Herald on Sunday

From boardroom to the bedroom

Kiwi running Brooklyn Nets NBA franchise from home

- Alex Chapman

New York, the city that never sleeps, is deep in the REM cycle — though not by choice. It’s a state that’s struggling, and it’s eerie.

“It’s been a trying time. But you hope you see the best in humanity,” Brooklyn Nets general manager Sean Marks tells the Herald on Sunday.

The Kiwi, like most Americans, is stuck at home. His days are filled with more phone calls than usual.

“I’ve commandeer­ed the master bedroom and I roam around the house on all sorts of calls. But when you’ve got four rambunctio­us boys who are all home-schooling and needing to burn off some energy, it does make it a bit of a tough task to find somewhere quiet.”

That means Marks the GM sometimes has to become Marks the referee or mediator.

“We have the basement downstairs where the boys have their oneon-one or two-ontwo matches, so they’re getting after it and burning off some steam. It often ends in a sore loser or some tears, but that’s to be expected.”

In between wiping cheeks, Marks still has an NBA franchise to run.

“It’s been weird. I probably haven’t spent six weeks at home in over 20 years. But the priority has always been get your own health and your family’s health sorted. Work can wait. This pandemic transcends this silly game of basketball.”

The new parameters of his role are almost unrecognis­able.

“I’m the first to admit I don’t know what I’m doing during this time. There isn’t a rulebook, and I’m sure I’ve screwed up plenty of times. It’s far more than ‘if you need me, I’m here’. We’re looking over 200 staff and players who are quarantine­d. That means delivering food to these guys or attending to personal needs. It’s also about what are we doing for the community.”

Marks, who speaks to other league GMs most days, faces two further big tasks. The NBA draft is scheduled for late June, and he doesn’t have a head coach. The Nets and Kenny Atkinson agreed to part ways last month and his replacemen­t still hasn’t been named, with Jacque Vaughn, Atkinson’s assistant, serving as interim coach.

“Everything is on the backburner with that.
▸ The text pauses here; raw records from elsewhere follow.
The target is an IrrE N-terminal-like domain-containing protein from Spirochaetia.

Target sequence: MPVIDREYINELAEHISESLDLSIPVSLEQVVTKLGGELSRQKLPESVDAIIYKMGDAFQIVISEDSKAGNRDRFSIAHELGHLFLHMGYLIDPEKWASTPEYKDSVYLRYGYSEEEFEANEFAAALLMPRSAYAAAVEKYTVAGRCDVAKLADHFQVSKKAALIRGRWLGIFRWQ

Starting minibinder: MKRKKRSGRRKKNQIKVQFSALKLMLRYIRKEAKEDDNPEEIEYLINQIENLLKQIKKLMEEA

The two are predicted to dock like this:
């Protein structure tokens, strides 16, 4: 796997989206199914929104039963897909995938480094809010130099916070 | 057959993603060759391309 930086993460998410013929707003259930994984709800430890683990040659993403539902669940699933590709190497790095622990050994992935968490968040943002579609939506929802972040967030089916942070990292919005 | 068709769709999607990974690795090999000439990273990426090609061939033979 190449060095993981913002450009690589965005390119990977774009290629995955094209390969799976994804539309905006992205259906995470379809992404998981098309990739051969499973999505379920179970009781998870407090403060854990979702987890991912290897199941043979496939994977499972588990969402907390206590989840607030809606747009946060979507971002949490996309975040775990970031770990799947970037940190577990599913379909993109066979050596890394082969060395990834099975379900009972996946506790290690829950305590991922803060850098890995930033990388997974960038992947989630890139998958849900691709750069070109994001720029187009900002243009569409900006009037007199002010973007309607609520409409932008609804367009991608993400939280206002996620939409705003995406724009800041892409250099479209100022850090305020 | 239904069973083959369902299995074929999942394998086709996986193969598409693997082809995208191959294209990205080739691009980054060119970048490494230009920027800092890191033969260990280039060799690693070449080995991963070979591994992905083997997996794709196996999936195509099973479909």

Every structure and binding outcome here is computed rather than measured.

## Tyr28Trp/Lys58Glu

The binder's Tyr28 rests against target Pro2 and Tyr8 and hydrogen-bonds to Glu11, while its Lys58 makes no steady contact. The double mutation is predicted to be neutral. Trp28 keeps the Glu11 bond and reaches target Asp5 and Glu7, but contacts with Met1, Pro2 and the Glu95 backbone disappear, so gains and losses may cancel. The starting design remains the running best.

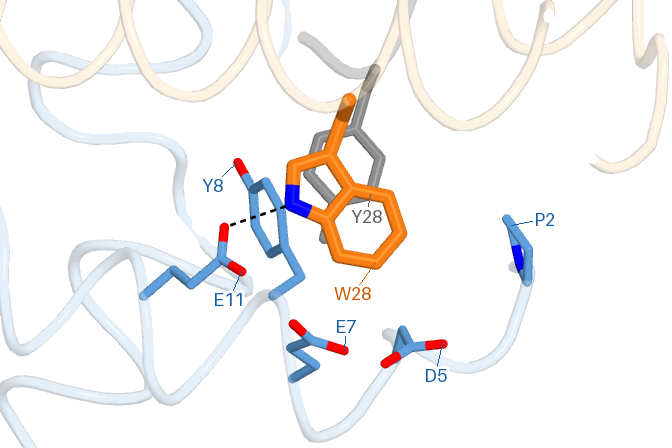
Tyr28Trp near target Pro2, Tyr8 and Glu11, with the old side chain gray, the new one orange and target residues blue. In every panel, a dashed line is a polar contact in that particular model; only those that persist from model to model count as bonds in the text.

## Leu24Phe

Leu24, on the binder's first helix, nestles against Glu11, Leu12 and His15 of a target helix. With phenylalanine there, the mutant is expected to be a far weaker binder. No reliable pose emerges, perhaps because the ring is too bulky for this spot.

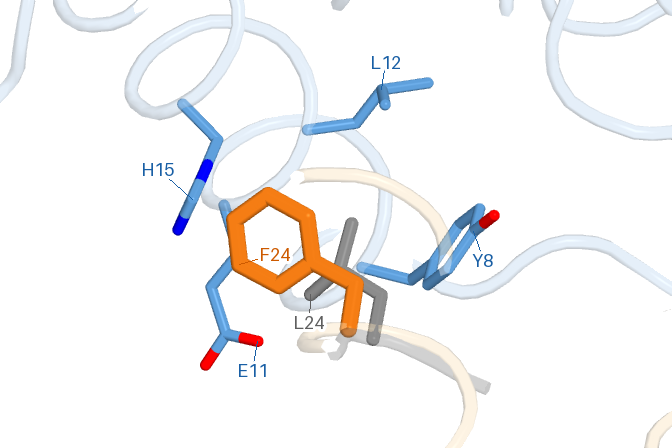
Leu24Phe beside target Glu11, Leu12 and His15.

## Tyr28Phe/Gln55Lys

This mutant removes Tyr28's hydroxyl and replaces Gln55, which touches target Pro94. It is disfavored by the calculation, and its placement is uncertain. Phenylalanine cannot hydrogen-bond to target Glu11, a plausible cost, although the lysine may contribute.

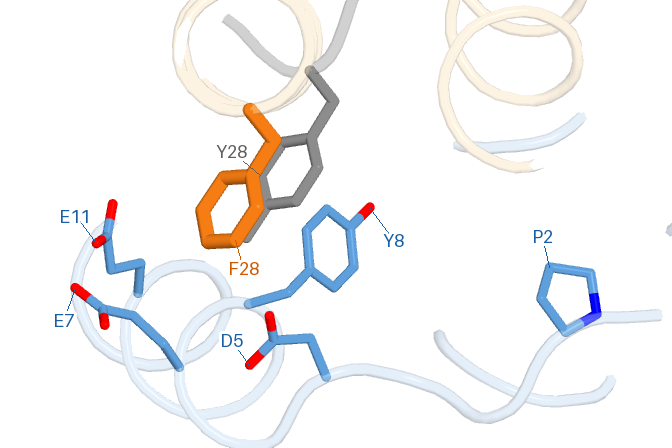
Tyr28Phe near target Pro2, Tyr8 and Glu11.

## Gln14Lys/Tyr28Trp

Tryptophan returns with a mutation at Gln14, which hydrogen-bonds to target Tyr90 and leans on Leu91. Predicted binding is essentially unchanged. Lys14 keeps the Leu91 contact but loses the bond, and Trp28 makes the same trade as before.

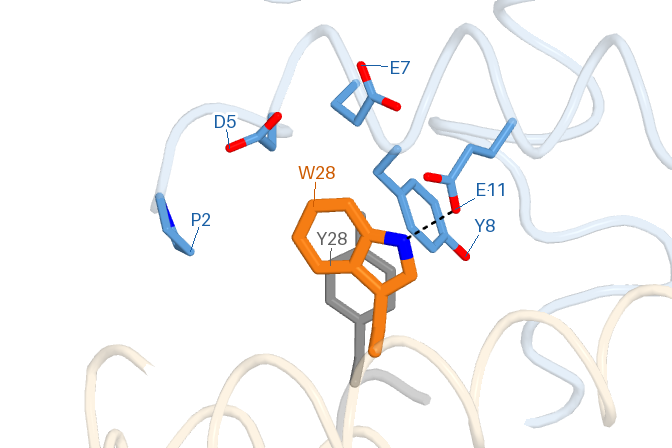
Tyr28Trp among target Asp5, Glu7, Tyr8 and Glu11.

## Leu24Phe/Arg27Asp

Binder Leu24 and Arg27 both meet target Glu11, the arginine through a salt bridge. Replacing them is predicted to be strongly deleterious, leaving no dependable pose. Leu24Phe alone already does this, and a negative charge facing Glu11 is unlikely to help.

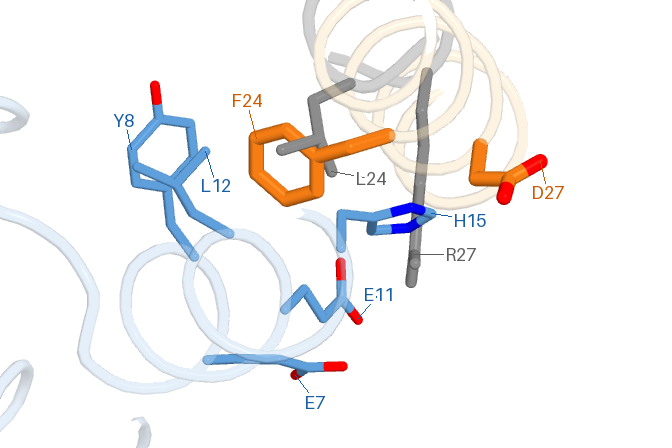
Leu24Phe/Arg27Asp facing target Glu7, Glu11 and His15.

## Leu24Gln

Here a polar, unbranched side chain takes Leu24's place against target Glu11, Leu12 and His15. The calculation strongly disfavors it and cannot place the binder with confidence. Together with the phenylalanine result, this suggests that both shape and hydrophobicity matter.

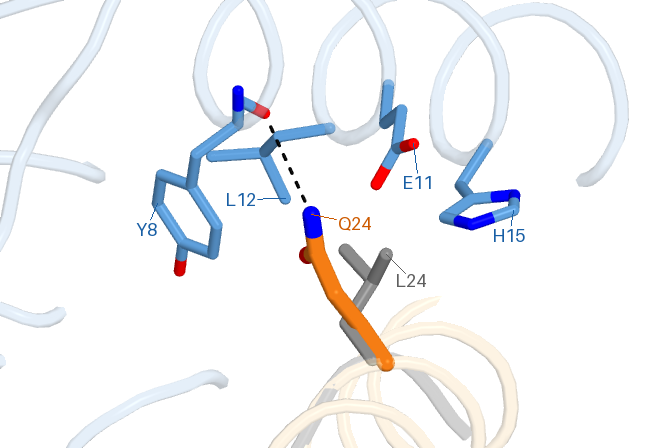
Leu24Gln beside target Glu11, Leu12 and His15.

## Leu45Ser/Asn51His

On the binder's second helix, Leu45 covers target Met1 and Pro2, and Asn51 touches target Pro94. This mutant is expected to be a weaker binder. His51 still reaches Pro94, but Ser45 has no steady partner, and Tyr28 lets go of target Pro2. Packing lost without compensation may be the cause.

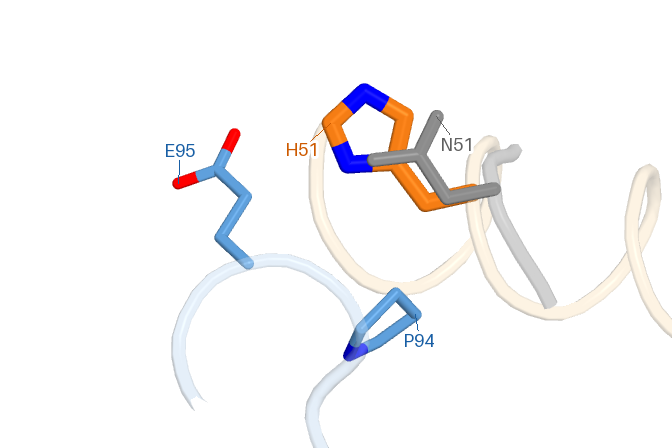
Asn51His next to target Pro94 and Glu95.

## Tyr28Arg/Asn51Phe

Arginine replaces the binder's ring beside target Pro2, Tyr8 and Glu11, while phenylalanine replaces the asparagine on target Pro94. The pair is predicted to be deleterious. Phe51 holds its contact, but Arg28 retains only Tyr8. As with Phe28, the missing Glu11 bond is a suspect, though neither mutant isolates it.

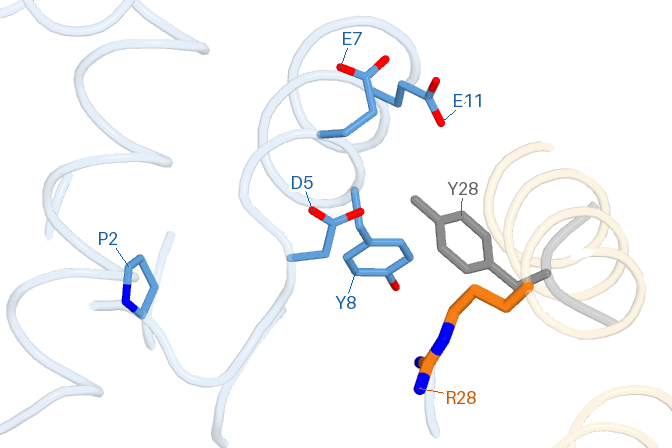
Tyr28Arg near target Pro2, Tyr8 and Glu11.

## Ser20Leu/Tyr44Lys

It’s not a priority for us right now. We’re going to give our current coaching staff 100 per cent support, and navigate how or if the season unfolds.

“This would have been the case regardless of the current situation. This pandemic’s put a hindrance on a lot of the way we conduct business. But it’s enabled us to think and debrief and wonder if we were doing it right in the first place.”

So for Marks, it’s back to the phone calls, the master bedroom and helping his wife run their four-pupil school. “Jennifer’s taken on a whole new role. She’s acting principal, so I just help as much as I can, but more often than not, I just get in the way. I can take on being gym teacher, though. That’s a pretty fair role for me.”